Enquanto sujeitos ativos em uma sociedade e cercados de textos, imagens e, sobretudo pela mídia é fundamental saber ler, compreender, interpretar e escrever, pois não basta ler e escrever para estar inserido no mundo, caso contrário a mídia apropria-se do senso comum das pessoas através de imagens distorcidas e má interpretadas; tornando assim os sujeitos em seres alienados na sociedade do espetáculo, pois os homens não são capazes de discernir a ideologia imposta pela mídia.

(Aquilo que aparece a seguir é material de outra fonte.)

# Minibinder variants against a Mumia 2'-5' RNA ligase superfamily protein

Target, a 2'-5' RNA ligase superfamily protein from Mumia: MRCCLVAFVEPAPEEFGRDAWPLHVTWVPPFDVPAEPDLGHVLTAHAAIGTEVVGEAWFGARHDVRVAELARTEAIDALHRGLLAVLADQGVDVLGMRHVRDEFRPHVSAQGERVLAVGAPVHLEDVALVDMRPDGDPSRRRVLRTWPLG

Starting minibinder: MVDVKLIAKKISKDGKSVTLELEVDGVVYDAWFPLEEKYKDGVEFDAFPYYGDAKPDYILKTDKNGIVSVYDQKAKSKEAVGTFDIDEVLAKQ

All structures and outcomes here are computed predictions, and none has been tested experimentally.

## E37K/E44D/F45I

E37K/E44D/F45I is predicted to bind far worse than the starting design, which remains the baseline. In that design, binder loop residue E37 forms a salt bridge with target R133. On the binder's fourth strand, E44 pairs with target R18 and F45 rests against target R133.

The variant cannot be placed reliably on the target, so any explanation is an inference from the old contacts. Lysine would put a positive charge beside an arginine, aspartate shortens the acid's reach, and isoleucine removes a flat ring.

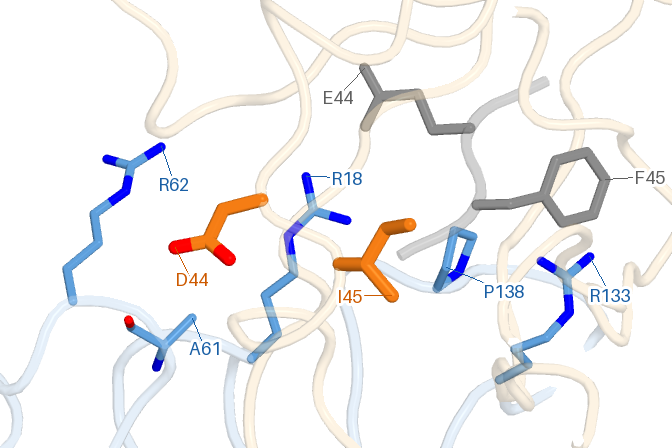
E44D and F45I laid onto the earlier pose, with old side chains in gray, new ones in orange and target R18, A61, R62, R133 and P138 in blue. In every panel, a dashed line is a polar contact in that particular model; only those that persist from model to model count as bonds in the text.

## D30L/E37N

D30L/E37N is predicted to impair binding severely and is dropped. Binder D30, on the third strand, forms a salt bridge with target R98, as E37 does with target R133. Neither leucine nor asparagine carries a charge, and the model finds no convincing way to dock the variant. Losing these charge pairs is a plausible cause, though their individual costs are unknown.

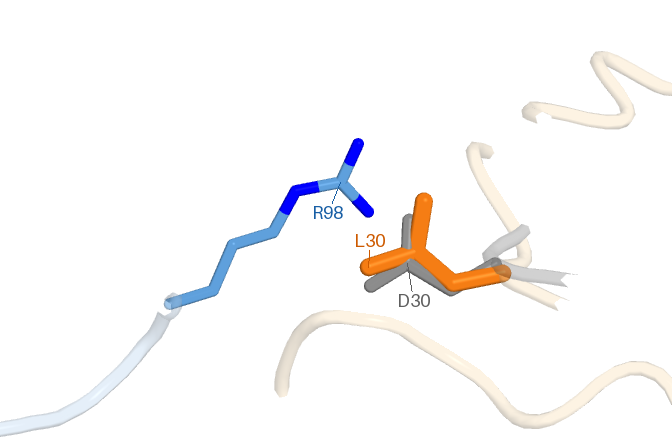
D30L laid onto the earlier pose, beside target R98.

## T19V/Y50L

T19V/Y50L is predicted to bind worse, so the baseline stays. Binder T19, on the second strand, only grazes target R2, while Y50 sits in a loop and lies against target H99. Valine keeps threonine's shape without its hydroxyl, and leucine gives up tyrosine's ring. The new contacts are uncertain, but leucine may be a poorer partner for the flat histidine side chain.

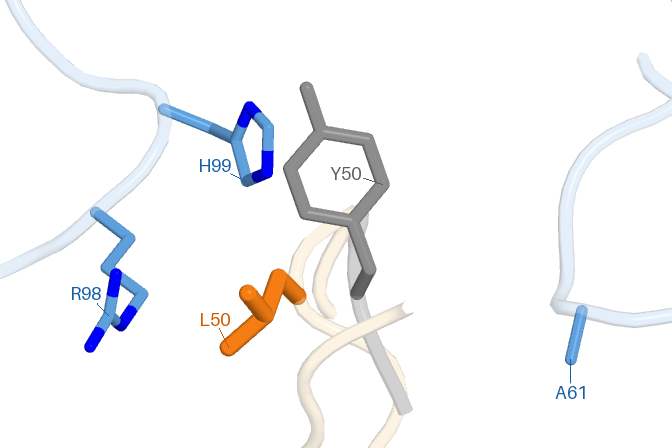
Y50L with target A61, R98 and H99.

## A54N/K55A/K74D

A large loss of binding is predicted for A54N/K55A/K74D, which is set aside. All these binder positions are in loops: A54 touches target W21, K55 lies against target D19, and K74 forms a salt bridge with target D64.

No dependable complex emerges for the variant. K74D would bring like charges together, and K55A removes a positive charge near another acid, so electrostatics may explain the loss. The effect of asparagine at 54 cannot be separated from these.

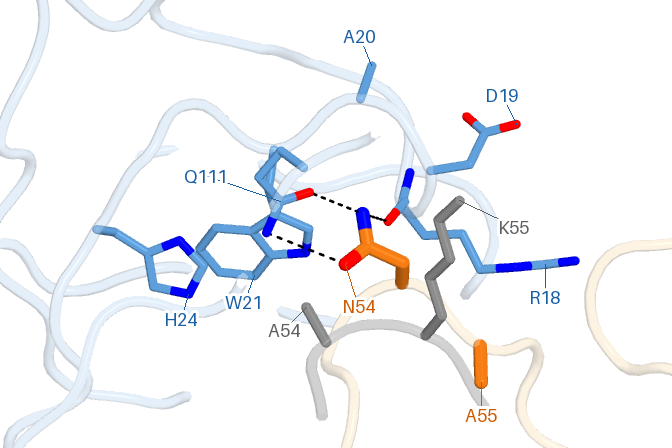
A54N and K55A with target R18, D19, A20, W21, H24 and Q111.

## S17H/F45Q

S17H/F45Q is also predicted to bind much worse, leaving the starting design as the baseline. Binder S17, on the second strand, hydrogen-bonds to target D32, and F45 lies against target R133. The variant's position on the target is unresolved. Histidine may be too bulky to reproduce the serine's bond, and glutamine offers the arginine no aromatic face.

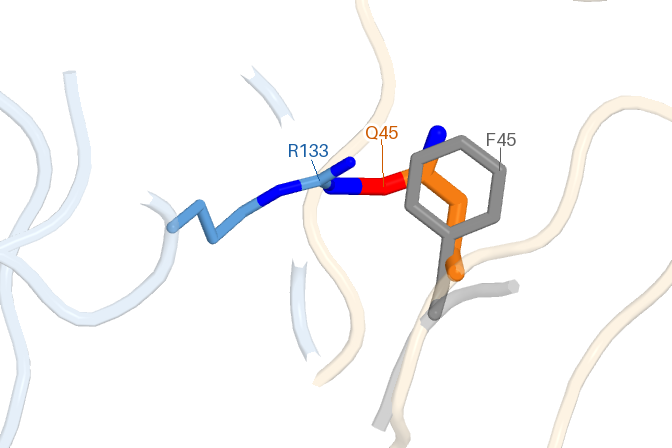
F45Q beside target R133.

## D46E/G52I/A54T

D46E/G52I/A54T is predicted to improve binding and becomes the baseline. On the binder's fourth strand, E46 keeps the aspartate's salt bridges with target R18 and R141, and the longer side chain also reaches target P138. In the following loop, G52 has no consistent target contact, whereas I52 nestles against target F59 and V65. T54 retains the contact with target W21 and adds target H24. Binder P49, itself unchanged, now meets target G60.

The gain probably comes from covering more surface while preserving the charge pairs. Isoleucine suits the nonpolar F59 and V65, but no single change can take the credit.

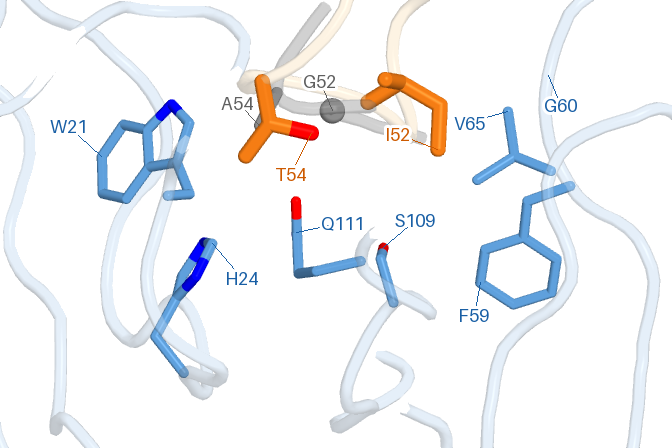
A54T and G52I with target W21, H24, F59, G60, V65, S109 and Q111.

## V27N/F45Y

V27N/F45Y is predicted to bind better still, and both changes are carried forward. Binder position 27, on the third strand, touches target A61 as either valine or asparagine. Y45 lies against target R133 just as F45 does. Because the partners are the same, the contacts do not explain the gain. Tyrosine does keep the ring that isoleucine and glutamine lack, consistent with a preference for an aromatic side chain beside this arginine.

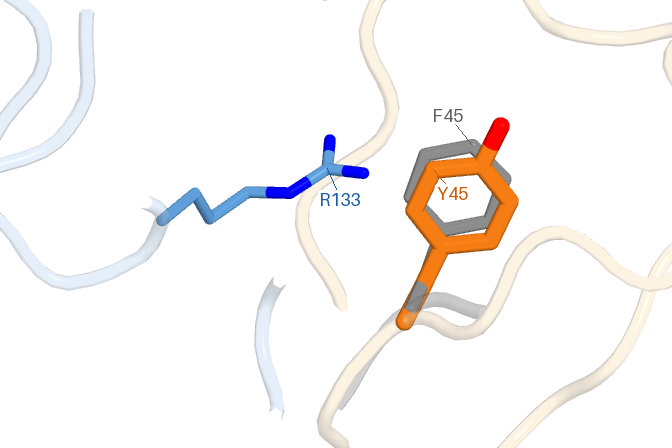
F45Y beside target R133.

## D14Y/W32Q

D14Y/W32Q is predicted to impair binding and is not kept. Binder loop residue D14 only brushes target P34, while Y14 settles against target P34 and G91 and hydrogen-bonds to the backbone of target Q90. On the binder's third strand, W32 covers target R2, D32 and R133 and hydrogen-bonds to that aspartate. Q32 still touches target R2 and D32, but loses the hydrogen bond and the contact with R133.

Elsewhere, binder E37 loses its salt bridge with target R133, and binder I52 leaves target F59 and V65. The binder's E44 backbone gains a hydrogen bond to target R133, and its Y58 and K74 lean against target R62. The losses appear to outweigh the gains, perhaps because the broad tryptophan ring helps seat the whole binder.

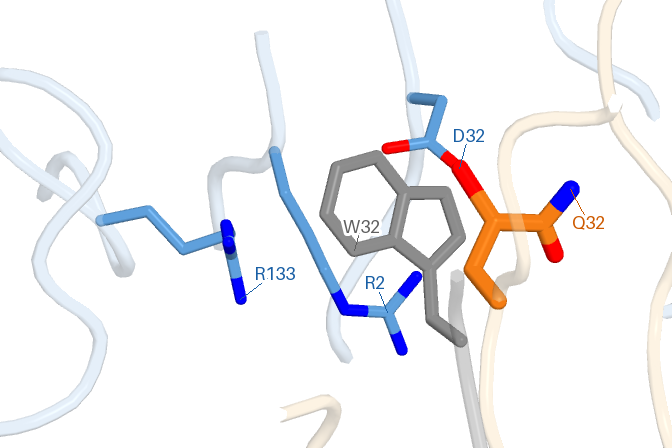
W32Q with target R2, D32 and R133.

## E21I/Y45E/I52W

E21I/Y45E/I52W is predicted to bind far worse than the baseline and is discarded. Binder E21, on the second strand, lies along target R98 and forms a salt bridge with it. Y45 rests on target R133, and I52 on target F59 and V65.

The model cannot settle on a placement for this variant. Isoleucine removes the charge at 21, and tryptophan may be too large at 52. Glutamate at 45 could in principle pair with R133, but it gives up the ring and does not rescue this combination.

No Brasil, em 1921, nascera à revista Scena Muda e em 1926, nasce a Cinearte. Ambas as revistas possuíam em seu corpo a manifestação e a inserção do esquema industrial cultural de Hollywood, com margens e marcas de aspirações nacionalistas e do idealismo estético dos colaboradores. Desta forma, é possível verificar que não é de hoje que as revistas e demais TICs estão preocupadas com a estética. Como diz Verón, a estratégia de proximidade implica em um jogo de linguagem que estabelece discursivamente uma cumplicidade entre enunciador e enunciatário e que permite, no caso específico da revista, através desse jogo, apresentar seus conselhos ao leitor. Entre as revistas sobrarão somente aquelas que tiverem conseguido construir um contrato de leitura adaptado ao domínio em questão: o sucesso (ou o fracasso) não passa pelo que é dito (o conteúdo). (VERÓN, 1983, p.219).
Percebe-se que as revistas mencionadas O Galileu, O Mosquito e o Cruzeiro, além de serem escritas para públicos diferentes, não são da mesma época, ano, desta forma, obrigatoriamente terão temas distintos, imagens, textos variados. Contudo o que ambas possuem em comum é que as mesmas utilizam do recurso do texto verbal e texto não verbal como forma de persuadir o leitor. Ademais cada uma tem um foco de abrangência, como por exemplo, a revista O mosquito, é destinada para um público jovem e infantil e com o gênero de histórias em quadrinho, já a revista o Cruzeiro, destinada ao público adulto com o gênero fotojornalismo, enquanto a revista O Galileu é uma revista atual, destinada aos jovens e adultos interessados em assuntos ligados a ciência, história, tecnologia, religião, saúde e assuntos diversos.
Acredita-se que o texto verbal e não verbal influenciam no aprendizado dos educandos, haja vista que as exigências de leitura não ficam restritas apenas na palavra, assim ao estudar a imagem como discurso produzido pelo nao verbal é possível os elementos visuais que operam o discurso; bem como a importância do mesmo como forma de auxiliar no desenvolvimento do raciocínio lógico, na interpretaçao, na compreensão do mundo e os elementos que os cercam no cotidiano.
REFERÊNCIAS
BARBOSA, Ana Mãe Tavares Bastos. A imagem no Ensino da Arte: anos oitenta e novos tempos. São Paulo: Perspectiva, 1991.
Citação de Referências e Documentos Eletrônicos. Disponível em: http://moodleinstitucional.ufrgs.br/file.php/12090/3 Machado. Acesso em 24 de fevereiro de 2012.
Citação de Referências e Documentos Eletrônicos. Disponível em: http://pt.wikipedia.org/em 24 de fevereiro de 2012.
SAUSSURE, Ferdinand de. Curso de lingüística Geral. São Paulo: Cultrix, 2001.
VERÓN, Eliseo. Quand lire c’est faire: l’enonciation dans le discours de la presse écrite.Semiotique II. Paris: IREP, 1983.